Yeah, I suppose you could say the problem is 'solved'. I think of it as a trade-off with costs. We don't know how to achieve zero cost.
For example, I absolutely agree with you that 2 lines per method to extend every table method to some new type constitutes a solution for us. But if we had a thousand such types and a thousand such methods, it may seem like less of a solution. But then `defextend` would be the victim rather than cause of bloat.
Ah, you're imagining us having to write and maintain 1000×1000 individual `defextend` forms someday? Yeah, that does seem like a problem that would not feel solved once we got to it. :-p
I don't think that aspect of the expression problem is solvable in a language design. Instead, it's an ongoing conversation in the community. Sometimes the intent of one feature and the intent of another feature interact, leading people to do a nonzero amount of work to figure out the intent of the two features put together. That work is an essential part of what the community is trying to accomplish together, so it's a cost that can't be eliminated. The intent has to be reflected in the code somewhere, so there will be a nonzero amount of code that serves feature-coordinating purposes.
Regardless, I'm optimistic that although the amount of code will be nonzero, it'll still have a manageable size. To the extent we have any kind of consistency around these feature interaction decisions, those consistent principles can develop into abstractions. The only way we'll have 1000×1000 individual intersections to maintain is if we as a community culture are already maintaining 1,000,000 compelling and distinct justifications for them. :)
I haven't read any more than a few papers on it, and maybe only one of those in depth (which I'll mention below). Mostly I'm going by forum threads, wiki articles, and the design choices certain languages make (like Inform's multimethods and Haskell's type classes).
As far as I understand the history, Philip Wadler's work basically defined the strict parameters of the expression problem and explored solutions for it. Separate compilation and the avoidance of dynamic casts were big deals for Wadler for some reason.
That work was focused on Java, where it's easy to define new classes that implement existing interfaces but impossible to implement new interfaces on existing classes.
The solution I'm most familiar with for Java-style languages is the use of object algebras, as described in Oliveira and Cook's "Extensibility for the Masses: Practical Extensibility with Object Algebras" (https://www.cs.utexas.edu/~wcook/Drafts/2012/ecoop2012.pdf). In this approach, when you extend the system with a new type, you define a new interface with a generic type parameter and a factory method for building that type, and you have that interface inherit all the existing factory methods. So you don't have to solve the unsolvable task of implementing a new interface for an existing class, because you're representing your types as type parameters and methods, not simply as classes.
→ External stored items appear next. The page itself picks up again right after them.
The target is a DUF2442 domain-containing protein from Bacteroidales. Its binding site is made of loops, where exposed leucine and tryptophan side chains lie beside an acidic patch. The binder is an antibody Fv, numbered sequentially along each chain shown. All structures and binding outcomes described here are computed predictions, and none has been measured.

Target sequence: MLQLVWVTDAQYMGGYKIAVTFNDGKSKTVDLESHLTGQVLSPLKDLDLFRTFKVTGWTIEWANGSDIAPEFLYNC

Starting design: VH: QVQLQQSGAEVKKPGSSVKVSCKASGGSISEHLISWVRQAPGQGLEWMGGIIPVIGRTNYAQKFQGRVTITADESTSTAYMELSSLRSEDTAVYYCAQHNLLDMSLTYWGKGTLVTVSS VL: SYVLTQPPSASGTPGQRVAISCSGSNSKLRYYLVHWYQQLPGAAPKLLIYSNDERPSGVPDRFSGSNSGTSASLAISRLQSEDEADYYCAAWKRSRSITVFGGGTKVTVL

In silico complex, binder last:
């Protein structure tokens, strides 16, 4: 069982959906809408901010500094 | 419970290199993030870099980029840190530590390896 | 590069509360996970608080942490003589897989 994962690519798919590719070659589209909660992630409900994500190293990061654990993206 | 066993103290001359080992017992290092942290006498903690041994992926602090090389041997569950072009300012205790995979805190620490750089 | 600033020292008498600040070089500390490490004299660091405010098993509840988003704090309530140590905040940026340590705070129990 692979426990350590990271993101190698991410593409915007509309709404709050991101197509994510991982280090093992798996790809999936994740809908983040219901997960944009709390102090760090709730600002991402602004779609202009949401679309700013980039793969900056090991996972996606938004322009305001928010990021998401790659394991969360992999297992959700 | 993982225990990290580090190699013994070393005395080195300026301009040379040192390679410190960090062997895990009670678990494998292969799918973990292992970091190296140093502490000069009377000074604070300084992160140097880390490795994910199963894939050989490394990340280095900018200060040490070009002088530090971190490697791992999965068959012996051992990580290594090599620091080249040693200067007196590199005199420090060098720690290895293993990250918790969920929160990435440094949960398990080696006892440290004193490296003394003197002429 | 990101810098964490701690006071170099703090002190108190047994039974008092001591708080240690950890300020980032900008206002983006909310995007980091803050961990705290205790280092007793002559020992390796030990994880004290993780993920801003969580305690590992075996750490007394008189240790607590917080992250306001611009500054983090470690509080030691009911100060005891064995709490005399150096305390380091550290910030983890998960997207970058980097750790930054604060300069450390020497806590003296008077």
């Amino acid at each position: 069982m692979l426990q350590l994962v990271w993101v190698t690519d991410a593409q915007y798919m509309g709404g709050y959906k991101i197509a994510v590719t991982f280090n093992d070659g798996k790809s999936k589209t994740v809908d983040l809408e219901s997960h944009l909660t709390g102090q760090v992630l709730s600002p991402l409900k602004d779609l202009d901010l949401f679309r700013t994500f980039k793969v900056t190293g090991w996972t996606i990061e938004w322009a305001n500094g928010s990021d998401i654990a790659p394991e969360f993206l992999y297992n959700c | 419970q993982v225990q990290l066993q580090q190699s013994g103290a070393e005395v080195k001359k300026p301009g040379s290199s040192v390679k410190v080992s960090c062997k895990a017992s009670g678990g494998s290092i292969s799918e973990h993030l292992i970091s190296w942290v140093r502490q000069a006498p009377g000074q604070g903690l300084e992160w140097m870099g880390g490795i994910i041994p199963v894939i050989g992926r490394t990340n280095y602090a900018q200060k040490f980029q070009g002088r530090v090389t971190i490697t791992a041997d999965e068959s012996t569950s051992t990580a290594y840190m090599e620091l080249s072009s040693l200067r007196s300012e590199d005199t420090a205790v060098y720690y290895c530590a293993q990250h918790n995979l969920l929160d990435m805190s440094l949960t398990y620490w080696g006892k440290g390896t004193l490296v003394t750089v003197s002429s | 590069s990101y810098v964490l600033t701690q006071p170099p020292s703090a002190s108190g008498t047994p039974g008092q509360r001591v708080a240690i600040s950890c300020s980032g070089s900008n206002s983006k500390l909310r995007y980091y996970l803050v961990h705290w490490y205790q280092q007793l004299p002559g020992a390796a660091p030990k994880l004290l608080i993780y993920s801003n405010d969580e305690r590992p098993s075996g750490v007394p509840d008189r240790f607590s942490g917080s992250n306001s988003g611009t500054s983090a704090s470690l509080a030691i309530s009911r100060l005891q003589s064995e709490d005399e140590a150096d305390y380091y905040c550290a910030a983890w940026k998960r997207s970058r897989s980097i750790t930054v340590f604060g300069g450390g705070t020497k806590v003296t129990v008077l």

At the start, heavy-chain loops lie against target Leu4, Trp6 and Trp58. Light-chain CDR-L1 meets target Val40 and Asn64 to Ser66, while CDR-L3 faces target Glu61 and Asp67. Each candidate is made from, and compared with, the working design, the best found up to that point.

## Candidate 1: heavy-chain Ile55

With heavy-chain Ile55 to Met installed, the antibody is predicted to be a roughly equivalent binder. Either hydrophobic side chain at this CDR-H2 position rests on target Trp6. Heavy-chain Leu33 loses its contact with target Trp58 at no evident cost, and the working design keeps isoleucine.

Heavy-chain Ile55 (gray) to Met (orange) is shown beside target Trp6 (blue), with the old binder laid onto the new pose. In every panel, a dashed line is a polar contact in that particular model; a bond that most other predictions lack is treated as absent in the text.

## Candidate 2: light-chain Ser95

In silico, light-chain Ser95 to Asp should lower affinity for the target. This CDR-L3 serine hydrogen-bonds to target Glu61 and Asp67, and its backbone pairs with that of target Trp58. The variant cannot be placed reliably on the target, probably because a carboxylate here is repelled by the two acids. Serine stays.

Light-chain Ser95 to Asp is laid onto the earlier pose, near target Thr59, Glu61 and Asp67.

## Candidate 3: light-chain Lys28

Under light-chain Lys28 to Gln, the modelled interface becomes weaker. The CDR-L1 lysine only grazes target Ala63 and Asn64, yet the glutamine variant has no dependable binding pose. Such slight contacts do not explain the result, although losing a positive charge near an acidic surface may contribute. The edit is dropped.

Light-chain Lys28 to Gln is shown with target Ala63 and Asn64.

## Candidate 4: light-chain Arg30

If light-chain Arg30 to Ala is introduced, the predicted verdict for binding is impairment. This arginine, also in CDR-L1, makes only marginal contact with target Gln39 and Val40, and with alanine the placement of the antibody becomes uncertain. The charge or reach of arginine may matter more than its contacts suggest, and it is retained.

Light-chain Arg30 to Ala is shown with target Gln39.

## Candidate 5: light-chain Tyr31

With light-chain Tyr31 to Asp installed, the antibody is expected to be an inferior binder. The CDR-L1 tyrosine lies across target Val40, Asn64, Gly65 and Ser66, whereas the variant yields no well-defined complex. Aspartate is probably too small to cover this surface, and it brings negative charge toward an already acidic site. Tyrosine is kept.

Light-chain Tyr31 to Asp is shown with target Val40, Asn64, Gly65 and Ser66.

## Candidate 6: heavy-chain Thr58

So I think the main subject of research was how best to represent an extensible program's types and functions in a language like Java where the most obvious choices weren't expressive enough. I think it's more of a "how do we allow extensions to be made at all" problem than a "how do we make all the extensions maintainable" problem.
But then, I've really barely scratched the surface of the research, so I could easily be missing stuff like that.